Все еще обмотанная полотенцем, я прошла через всю комнату к шкафу и вынула мою пятничную одежду. Внимательно все изучила, помня о том, что со мной пойдет мама. Это был, вполне вероятно, один из самых скромных нарядов, сошедших с подиума «Диор» за последние четыре сезона: черный шелковый трикотажный топ с глубоким У-образным вырезом, прикрытым кружевом, и тонкие черные брюки «тукседо». К нему планировались черные туфли «Маноло», которые я забыла привезти: при других обстоятельствах я бы заменила их черными «Лабутенами». Но после всего случившегося в последнее время я… решила не рисковать. А так как мои «Чу» были сломаны, пришлось надеть «Дольче и Габбана» леопардовой расцветки. Придется мамочке смириться с этим.

Я быстро оделась и с волосами, все еще завернутыми в полотенце, пошла в ванную, чтобы нанести макияж. В ту минуту, когда я присела перед зеркалом, раздался стук в дверь. Прыжком я подскочила к двери, готовая к горячим объятиям.

— Привет, мам!

— Здравствуй, солнышко, — произнесла она, как всегда, слегка в нос. — Какая ужасная поездка на такси. Я знаю, мой французский устарел и тому подобное, но клянусь, он спросил, не модель ли я!

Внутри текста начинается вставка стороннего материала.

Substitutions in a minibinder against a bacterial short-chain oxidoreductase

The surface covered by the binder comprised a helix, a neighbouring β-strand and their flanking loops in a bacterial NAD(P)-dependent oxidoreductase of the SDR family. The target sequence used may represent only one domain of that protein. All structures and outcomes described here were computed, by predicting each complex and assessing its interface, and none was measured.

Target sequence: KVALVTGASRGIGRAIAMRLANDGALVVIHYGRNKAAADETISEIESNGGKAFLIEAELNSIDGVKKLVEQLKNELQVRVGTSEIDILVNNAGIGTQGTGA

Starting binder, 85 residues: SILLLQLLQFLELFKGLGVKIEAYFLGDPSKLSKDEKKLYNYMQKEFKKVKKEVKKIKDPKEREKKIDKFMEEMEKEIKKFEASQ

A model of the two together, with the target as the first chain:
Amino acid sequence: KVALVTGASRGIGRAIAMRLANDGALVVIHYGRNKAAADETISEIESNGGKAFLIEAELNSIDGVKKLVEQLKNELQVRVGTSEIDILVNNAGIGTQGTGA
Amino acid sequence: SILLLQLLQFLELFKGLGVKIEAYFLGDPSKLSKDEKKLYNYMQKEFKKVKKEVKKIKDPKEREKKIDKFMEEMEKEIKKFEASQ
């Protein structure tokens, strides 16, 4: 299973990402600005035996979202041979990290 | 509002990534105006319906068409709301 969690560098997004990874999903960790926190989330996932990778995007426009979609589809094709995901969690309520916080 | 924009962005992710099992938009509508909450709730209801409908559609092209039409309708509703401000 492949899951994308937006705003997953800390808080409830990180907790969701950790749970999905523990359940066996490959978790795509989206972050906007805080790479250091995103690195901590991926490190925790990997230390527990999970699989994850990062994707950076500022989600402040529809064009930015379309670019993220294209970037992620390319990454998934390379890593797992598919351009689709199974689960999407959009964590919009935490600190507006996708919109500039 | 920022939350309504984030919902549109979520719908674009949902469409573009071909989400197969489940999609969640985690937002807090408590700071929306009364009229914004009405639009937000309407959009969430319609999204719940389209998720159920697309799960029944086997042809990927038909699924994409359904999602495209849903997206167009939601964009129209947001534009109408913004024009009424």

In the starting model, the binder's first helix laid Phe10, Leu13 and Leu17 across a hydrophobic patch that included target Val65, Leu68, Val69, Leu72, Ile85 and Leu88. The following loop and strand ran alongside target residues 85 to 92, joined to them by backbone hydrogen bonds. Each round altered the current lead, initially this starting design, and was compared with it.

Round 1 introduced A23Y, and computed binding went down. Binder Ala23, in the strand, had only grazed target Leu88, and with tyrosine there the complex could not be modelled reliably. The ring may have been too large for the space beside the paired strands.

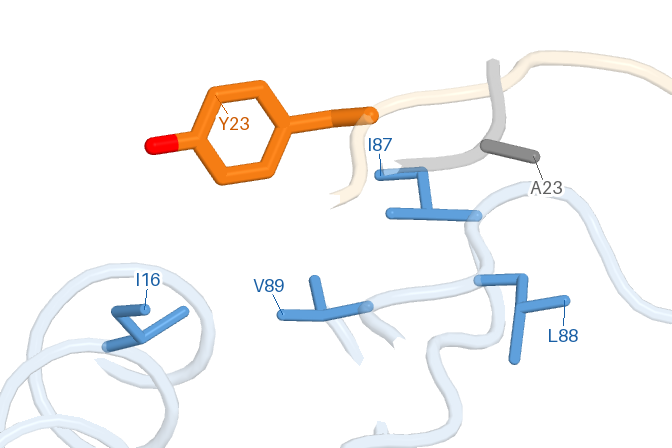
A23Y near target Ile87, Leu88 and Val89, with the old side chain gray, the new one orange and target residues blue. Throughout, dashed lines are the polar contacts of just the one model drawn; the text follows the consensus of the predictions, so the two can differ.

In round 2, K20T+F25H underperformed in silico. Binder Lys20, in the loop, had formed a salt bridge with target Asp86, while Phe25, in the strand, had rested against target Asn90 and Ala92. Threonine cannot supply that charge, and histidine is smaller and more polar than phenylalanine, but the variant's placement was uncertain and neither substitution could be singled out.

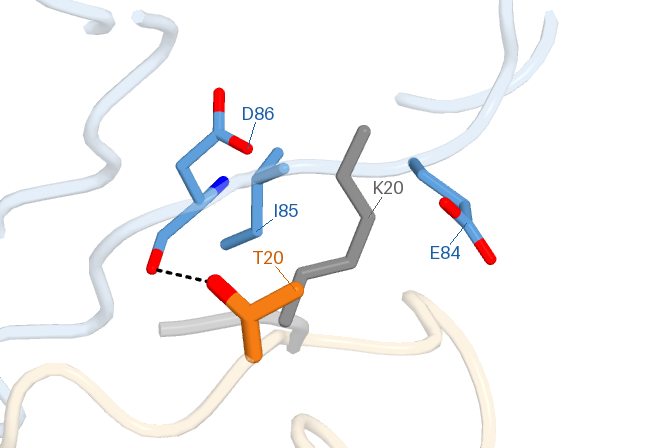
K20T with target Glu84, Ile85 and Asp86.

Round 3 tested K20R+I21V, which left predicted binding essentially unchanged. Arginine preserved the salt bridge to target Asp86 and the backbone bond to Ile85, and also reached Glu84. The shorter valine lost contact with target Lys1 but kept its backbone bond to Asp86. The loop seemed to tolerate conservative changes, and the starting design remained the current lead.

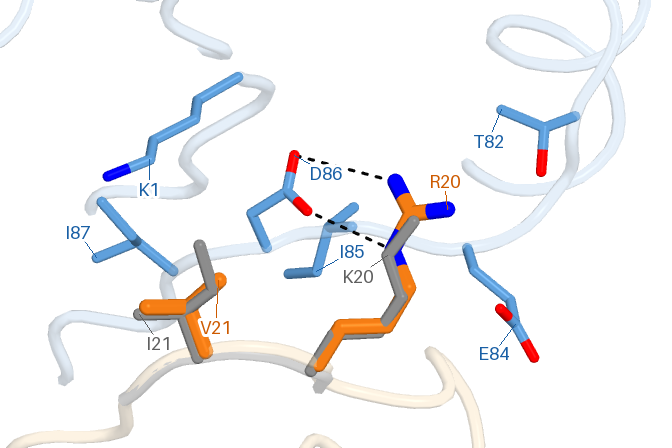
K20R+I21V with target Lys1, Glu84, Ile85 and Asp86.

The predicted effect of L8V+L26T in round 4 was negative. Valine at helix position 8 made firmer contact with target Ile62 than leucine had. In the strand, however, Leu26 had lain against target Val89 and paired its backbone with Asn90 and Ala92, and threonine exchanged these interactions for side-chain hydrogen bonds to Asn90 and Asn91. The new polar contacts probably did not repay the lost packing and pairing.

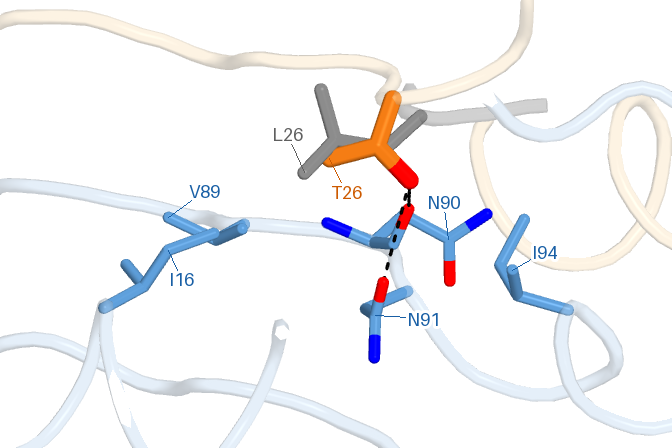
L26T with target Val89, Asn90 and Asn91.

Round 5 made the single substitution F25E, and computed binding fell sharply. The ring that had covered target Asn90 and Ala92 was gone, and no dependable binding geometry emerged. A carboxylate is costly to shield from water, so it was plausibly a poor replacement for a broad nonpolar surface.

Я поцеловала ее в обе щеки и крепко обняла. Я правда была очень рада.

Портье вошел следом с двумя большими чемоданами на колесиках. (Теперь всем понятно, откуда у меня привычки к упаковыванию вещей и шопингу.)

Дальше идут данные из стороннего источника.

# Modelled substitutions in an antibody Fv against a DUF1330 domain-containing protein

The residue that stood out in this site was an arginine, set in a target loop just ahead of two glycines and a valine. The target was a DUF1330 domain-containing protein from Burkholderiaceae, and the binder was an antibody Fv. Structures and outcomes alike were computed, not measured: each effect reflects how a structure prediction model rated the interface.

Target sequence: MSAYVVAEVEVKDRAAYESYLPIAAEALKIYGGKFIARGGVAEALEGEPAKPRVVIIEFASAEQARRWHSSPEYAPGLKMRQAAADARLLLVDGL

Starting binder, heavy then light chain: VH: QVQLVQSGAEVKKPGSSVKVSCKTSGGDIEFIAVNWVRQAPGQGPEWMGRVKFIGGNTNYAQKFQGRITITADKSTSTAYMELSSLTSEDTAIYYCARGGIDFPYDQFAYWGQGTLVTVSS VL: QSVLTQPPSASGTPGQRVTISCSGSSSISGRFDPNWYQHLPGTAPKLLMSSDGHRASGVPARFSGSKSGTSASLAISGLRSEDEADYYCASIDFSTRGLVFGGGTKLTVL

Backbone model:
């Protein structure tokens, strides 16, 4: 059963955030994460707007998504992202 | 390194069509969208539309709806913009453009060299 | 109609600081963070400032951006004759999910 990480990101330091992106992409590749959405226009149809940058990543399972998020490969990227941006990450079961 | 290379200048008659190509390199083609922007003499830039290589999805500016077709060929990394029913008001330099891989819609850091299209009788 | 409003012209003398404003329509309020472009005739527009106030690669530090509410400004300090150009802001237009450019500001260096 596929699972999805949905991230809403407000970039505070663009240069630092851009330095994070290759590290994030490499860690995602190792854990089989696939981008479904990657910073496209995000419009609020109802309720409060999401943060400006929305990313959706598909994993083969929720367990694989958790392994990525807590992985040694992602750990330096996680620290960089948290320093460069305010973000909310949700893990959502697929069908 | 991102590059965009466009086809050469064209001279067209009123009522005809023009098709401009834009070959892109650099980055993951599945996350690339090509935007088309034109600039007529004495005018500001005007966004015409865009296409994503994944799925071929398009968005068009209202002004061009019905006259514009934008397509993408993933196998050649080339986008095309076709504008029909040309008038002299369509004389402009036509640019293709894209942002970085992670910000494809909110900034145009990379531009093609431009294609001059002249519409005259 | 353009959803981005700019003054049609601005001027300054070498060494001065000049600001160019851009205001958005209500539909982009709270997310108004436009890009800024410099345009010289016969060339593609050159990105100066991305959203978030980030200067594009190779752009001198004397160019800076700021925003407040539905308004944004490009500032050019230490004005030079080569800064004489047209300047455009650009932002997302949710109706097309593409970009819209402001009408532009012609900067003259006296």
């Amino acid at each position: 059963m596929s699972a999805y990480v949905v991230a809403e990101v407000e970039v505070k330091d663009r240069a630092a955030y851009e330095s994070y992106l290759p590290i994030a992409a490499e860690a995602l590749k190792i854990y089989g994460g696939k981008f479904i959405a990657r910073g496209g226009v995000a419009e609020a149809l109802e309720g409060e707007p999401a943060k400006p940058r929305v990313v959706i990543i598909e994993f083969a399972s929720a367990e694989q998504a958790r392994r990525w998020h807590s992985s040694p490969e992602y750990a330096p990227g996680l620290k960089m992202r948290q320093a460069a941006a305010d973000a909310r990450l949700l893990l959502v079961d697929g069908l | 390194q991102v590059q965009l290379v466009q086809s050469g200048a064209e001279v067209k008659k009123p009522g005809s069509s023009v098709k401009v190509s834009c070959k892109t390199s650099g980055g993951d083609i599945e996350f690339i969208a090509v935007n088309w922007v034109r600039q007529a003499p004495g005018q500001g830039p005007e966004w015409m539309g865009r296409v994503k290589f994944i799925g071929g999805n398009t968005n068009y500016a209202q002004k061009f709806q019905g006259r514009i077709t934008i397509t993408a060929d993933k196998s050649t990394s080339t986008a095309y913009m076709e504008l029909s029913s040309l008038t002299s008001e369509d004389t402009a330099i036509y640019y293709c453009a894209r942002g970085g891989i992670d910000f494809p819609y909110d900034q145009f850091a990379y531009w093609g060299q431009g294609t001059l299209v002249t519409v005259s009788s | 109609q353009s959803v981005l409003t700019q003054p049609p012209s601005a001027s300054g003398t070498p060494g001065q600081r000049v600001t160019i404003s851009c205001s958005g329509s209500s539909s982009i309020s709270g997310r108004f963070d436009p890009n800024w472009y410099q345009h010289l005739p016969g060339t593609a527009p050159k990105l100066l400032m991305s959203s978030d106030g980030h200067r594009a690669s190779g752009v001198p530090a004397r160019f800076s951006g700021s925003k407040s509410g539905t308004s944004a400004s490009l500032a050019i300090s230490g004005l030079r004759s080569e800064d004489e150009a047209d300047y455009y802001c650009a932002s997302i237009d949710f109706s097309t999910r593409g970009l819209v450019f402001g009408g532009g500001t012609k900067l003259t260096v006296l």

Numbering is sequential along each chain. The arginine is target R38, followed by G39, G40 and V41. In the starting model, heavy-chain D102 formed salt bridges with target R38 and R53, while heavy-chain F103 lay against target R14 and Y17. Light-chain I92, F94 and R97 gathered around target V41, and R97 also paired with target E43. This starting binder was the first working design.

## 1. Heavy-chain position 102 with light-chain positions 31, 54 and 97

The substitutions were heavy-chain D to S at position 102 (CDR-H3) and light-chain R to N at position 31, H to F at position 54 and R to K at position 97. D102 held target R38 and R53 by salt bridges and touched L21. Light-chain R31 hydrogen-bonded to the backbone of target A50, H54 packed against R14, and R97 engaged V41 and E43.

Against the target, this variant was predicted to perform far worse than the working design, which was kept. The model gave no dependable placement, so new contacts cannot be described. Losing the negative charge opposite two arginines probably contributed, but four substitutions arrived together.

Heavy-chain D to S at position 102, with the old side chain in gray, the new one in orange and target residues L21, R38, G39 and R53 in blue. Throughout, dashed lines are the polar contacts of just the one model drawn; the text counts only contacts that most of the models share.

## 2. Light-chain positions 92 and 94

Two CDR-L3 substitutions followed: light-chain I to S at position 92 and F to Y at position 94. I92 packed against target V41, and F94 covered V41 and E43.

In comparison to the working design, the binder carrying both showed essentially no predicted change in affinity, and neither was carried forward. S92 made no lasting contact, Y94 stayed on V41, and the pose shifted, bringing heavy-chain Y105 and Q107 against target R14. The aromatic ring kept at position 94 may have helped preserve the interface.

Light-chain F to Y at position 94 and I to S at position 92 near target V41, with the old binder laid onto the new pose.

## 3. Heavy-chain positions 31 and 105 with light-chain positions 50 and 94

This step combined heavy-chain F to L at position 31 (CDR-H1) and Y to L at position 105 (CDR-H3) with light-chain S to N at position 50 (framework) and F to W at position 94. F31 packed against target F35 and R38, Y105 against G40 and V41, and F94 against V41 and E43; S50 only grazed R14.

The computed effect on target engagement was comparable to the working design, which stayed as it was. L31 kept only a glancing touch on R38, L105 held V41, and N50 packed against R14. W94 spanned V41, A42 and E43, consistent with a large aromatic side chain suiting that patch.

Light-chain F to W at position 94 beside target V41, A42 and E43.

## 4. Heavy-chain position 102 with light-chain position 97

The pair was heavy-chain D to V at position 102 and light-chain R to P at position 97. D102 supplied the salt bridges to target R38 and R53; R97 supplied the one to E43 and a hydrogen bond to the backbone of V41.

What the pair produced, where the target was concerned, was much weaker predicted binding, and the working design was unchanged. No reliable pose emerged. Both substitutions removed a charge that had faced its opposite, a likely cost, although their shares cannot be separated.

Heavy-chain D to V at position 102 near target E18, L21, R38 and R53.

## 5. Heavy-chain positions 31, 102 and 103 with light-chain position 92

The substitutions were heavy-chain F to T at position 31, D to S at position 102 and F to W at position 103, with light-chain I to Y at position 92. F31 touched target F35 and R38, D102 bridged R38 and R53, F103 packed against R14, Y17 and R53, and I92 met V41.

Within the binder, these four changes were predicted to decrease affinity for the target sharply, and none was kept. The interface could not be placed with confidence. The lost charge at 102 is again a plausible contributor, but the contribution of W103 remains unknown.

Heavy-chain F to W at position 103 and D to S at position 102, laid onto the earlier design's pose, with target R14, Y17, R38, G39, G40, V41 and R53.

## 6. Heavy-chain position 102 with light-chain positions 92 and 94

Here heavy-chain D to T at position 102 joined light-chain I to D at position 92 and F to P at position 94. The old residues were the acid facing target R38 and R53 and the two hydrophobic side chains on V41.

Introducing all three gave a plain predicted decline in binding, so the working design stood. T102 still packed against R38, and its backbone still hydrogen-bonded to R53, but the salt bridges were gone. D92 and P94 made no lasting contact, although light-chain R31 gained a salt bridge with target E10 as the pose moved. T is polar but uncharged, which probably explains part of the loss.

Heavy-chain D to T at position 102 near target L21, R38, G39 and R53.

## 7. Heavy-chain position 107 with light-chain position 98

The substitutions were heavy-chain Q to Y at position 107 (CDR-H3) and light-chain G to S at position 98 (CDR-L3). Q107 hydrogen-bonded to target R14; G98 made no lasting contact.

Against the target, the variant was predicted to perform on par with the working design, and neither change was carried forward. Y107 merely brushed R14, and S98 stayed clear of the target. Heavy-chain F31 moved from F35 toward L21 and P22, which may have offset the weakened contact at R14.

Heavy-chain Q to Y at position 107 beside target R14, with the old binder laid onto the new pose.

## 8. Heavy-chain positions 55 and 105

— Ah, excusez-moi, — сказала я, — ma mure va rester dans la chambre adjacente[51].

Я провела его через ванную в соседнюю спальню, куда он проследовал, катя за собой чемоданы. Я лишь могла догадываться, насколько они тяжелые.

Мама, довольная, шла бок о бок, держа свою дорожную сумку «Вюиттон».

— Не знала, что ты закажешь для нас «люкс», сладкая, — сказала она. — Это даже слишком!